• Collection entries:
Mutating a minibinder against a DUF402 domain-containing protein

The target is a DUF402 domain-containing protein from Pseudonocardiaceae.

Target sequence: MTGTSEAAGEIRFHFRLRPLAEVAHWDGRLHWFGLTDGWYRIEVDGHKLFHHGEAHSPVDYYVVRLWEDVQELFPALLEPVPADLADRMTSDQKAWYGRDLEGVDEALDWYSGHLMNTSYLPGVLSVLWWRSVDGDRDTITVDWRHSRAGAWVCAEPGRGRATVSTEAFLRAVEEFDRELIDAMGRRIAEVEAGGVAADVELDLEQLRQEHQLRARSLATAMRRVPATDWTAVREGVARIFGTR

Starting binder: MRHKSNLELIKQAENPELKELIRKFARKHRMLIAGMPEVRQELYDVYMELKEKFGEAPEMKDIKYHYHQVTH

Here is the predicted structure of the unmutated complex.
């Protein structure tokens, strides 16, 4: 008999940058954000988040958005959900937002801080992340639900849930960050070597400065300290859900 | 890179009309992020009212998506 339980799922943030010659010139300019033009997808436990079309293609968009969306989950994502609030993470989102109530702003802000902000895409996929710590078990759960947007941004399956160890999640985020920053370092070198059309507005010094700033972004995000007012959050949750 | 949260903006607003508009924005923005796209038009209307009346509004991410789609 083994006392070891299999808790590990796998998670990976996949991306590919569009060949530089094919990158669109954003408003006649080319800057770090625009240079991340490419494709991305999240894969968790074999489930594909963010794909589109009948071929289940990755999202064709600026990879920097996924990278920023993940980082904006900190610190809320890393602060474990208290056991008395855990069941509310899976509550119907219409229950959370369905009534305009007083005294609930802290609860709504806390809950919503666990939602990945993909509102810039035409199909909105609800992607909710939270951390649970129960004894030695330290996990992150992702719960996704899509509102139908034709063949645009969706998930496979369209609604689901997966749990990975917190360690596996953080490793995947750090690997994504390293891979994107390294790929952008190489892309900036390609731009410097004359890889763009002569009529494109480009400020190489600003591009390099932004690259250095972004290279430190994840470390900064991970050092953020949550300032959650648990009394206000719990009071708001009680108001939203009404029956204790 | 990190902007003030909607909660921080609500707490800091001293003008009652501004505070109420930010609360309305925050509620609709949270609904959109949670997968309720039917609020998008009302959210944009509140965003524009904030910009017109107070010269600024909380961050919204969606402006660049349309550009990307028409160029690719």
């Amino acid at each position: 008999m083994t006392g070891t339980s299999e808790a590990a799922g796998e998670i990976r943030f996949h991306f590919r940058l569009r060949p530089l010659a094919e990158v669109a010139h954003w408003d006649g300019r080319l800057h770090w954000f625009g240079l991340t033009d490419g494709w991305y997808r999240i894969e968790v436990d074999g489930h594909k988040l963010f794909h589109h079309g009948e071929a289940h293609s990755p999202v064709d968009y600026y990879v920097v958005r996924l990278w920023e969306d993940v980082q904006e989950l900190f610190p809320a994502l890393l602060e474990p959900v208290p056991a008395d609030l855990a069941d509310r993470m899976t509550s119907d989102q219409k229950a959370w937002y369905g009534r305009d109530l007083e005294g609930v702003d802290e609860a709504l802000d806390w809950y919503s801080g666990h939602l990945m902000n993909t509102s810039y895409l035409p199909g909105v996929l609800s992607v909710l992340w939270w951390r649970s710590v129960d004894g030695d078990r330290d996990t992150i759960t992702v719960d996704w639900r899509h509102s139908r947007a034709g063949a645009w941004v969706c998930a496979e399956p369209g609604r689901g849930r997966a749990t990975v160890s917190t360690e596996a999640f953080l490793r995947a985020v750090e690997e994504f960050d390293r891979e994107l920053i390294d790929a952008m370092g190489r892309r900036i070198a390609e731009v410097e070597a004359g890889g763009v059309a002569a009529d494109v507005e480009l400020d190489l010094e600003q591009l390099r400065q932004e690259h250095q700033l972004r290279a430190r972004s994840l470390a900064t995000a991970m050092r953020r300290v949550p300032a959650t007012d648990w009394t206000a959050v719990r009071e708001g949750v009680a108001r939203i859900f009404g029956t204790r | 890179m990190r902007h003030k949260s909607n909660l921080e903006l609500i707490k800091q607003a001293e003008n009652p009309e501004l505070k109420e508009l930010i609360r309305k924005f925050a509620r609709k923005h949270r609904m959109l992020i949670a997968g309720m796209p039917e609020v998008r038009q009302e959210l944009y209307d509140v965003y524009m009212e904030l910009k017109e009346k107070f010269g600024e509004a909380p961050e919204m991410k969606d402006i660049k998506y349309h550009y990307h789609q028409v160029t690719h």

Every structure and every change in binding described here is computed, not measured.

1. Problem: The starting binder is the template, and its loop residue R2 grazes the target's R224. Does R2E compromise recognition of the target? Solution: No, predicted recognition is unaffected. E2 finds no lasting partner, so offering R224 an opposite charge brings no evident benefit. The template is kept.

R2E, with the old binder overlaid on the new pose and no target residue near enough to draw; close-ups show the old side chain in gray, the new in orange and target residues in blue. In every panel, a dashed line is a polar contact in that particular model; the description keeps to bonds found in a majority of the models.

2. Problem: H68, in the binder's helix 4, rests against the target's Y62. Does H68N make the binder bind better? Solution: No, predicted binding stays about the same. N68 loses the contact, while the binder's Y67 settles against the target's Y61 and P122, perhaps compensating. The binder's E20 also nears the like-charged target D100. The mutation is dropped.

• WHAT NEEDS TO BE DONE: Among the entries above, the line containing "Every structure and", the line containing "R2E, with the", and all lines between them are to be restated word for word; nothing else belongs in the reply.

• ANSWER BOX:
Every structure and every change in binding described here is computed, not measured.

1. Problem: The starting binder is the template, and its loop residue R2 grazes the target's R224. Does R2E compromise recognition of the target? Solution: No, predicted recognition is unaffected. E2 finds no lasting partner, so offering R224 an opposite charge brings no evident benefit. The template is kept.

R2E, with the old binder overlaid on the new pose and no target residue near enough to draw; close-ups show the old side chain in gray, the new in orange and target residues in blue. In every panel, a dashed line is a polar contact in that particular model; the description keeps to bonds found in a majority of the models.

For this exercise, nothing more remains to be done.